В кое-как сколоченном гробу, среди вороха темного тряпья теплилось личико размером с детскую ладонь, обращенное к небу, где ее высокую грудь, чистый, как золото, живот и влажноватую нервную спину ждал преданный ей навечно Колясик.
Тюфяк ее и впрямь оказался набит бумажными деньгами – главным образом мятыми рублями и трешками. Денег хватило и на похороны, и на поминки.
Громадный угрюмый кирпичный дом-утюг высоко возносил свои черепичные скаты над пестрядиной толевых и шиферных крыш сарайчиков, в которых вздыхали коровы, похрюкивали свиньи и бесшумно росли овцы. Поздним летним вечером Митя Северин выбирался во двор, садился на принесенный с собою стул, упирался босыми пятками в землю и подносил к губам трубу. Он играл «Не шей ты мне, матушка, красный сарафан», постепенно переплавляя мелодию во «Вниз по реке» или битловское «Вчера». Время от времени он прикладывался к стоявшей под стулом бутылке и, выкурив маленькую папироску и смачно отхаркавшись, вновь брался за трубу. Играл он чудо как хорошо, поэтому ни доминошники в другом углу двора, ни жильцы дома, отходившие ко сну, на Митю не ругались. Из окна за ним наблюдала жена – цыганка Оля, сурового вида женщина с резкими чертами лица и копной крашеных волос на лошадиной голове. Когда в доме оставалось лишь одно освещенное окно, Оля спускалась во двор, брала мужа под руку, стул в руку – и уводила спать. Утром старуха дворничиха Кильманда убирала окурки и плевки, а бутылку сдавала в магазин Шурке.

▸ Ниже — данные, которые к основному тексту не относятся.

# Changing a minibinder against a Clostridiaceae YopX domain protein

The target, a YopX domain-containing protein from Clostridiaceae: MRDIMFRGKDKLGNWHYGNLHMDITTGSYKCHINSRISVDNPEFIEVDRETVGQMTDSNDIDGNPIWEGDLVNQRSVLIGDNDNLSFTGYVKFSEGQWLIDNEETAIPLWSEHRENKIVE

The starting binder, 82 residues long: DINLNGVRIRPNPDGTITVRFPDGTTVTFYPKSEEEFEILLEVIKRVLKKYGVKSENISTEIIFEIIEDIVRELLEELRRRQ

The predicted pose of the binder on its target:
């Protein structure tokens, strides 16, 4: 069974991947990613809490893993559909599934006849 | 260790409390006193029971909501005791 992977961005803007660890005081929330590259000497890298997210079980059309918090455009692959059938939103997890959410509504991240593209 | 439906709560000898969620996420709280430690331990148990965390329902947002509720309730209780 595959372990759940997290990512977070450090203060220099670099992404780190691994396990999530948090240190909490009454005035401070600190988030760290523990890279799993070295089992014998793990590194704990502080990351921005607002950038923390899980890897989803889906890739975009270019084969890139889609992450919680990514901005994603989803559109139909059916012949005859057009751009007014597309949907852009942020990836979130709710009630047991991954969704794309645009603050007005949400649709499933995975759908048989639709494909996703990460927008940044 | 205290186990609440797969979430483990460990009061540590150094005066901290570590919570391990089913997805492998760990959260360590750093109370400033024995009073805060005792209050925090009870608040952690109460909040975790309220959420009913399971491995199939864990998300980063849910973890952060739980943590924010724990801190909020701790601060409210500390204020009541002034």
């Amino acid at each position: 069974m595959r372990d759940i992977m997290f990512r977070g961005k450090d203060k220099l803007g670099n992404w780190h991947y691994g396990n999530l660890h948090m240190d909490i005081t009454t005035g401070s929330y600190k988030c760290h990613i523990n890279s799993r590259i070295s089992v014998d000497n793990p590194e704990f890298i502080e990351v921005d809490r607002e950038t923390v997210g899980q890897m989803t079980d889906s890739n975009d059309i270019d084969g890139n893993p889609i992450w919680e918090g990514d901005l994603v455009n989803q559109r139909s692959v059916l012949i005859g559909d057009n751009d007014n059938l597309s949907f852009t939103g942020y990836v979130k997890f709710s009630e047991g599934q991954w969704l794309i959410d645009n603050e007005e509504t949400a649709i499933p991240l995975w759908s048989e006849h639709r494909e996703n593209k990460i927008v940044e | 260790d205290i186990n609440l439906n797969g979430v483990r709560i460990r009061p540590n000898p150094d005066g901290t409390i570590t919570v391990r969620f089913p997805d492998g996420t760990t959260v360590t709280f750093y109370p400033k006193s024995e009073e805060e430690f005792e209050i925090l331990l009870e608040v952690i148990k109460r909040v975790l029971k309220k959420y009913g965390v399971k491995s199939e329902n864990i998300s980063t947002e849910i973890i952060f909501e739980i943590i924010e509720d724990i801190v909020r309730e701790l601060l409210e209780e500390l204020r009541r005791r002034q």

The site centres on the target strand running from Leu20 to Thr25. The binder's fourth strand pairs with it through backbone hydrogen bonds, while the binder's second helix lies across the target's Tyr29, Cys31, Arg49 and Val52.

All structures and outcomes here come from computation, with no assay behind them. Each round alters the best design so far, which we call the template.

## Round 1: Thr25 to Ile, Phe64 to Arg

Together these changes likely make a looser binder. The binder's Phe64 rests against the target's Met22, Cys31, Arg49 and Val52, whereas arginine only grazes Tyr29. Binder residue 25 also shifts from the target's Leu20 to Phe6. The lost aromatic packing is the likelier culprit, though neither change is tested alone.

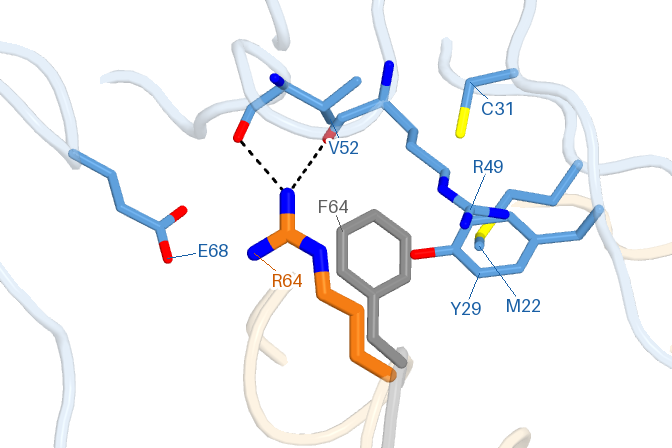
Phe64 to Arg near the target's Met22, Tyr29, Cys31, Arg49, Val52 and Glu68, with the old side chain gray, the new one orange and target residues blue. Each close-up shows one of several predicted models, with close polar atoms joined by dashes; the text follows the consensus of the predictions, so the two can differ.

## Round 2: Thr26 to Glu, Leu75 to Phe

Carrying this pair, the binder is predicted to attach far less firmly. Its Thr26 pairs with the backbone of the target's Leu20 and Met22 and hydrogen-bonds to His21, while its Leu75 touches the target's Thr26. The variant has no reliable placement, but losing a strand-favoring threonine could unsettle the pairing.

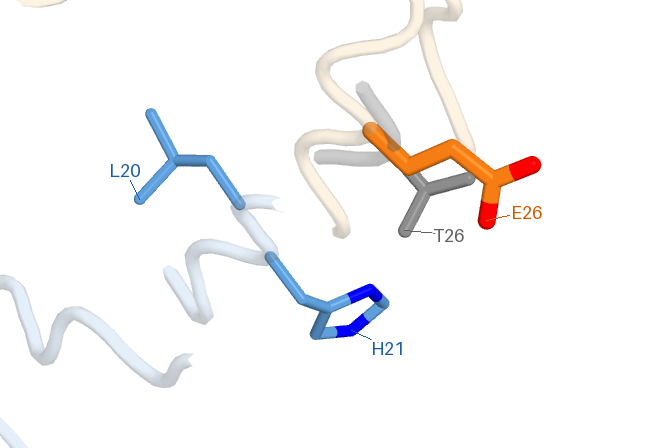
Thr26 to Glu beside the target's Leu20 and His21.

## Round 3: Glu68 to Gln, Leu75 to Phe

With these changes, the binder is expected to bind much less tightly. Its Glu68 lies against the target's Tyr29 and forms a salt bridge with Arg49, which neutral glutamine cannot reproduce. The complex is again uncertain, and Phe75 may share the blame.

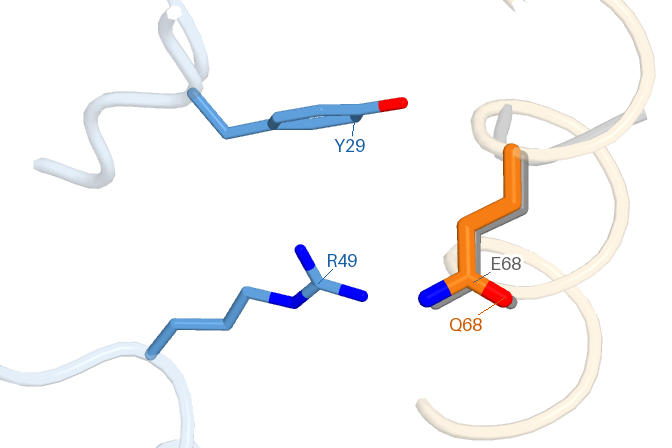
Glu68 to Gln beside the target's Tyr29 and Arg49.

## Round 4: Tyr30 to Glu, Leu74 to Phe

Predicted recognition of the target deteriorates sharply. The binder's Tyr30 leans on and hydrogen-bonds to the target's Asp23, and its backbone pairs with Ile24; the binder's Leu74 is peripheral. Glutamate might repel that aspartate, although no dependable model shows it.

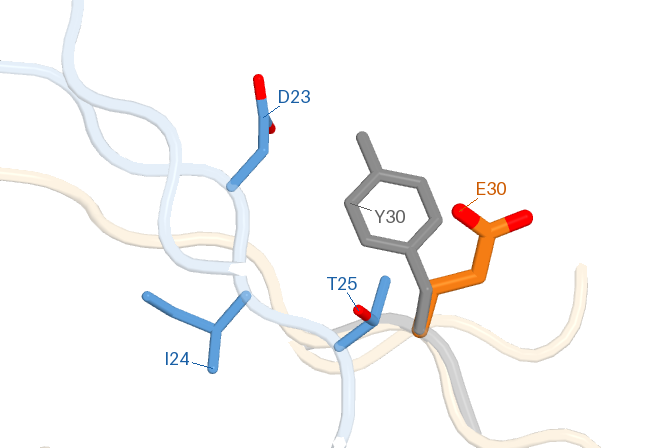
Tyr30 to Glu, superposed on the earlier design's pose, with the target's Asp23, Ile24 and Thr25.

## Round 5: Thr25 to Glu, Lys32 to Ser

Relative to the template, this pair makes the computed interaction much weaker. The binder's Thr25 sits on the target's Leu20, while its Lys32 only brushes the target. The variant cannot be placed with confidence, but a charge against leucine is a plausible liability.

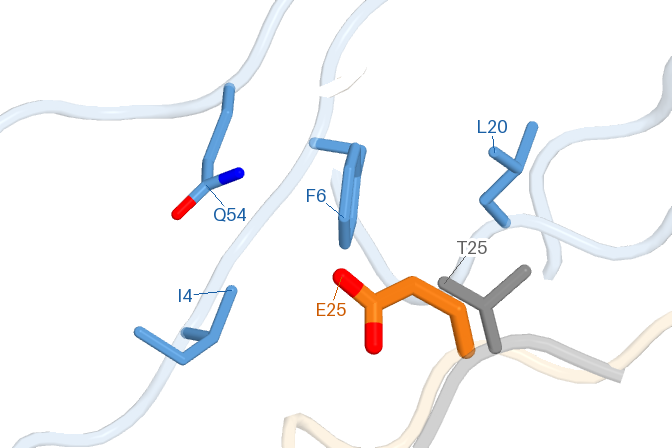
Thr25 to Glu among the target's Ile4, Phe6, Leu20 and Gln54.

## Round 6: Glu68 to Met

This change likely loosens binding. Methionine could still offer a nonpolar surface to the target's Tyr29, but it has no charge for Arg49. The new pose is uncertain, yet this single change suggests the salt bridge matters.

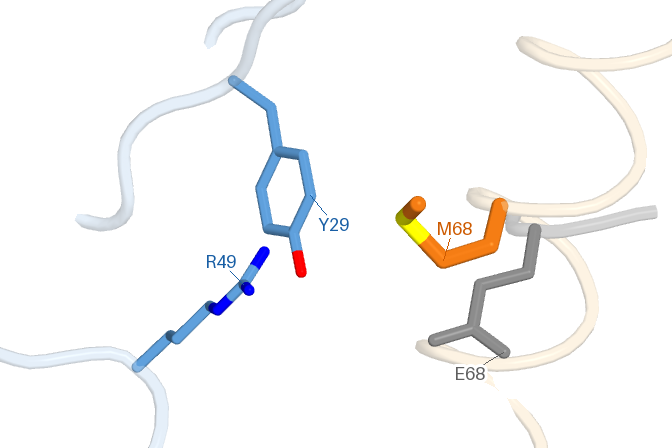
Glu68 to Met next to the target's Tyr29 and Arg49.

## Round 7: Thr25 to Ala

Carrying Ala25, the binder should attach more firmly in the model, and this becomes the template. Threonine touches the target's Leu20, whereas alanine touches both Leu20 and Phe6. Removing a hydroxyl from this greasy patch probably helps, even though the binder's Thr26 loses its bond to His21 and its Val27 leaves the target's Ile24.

Митя служил в пожарной команде, которая с утра до вечера спала или резалась в домино, а на пожары всегда опаздывала. В пожарные шли люди, обремененные семьями и державшие большое хозяйство, требовавшее времени. Митя же прирабатывал игрой в оркестре на похоронах да иногда на свадьбах. Сосед старик Яшин морщился: «Не люблю эти похоронные развлечения. Может, просто смерти боюсь?» Митя ухмылялся: «Да не смерти ты боишься, а жизни. Живешь, как жук, жуком и помрешь. А смерти нету – есть только похороны». Яшин сердился: «Жук! А ты не жук? Или у тебя цель какая-нибудь такая есть?» – «Я в детстве бабке на иконе поклялся, – отвечал Северин, – ни за что никогда никакой цели не иметь. Чтоб жизнь меня не поймала».
Таких людей в городке называли «беспричинными» и не ставили ни во что. Зимой и летом они толкались у винного магазина, и в этих компаниях всегда торчал Митя.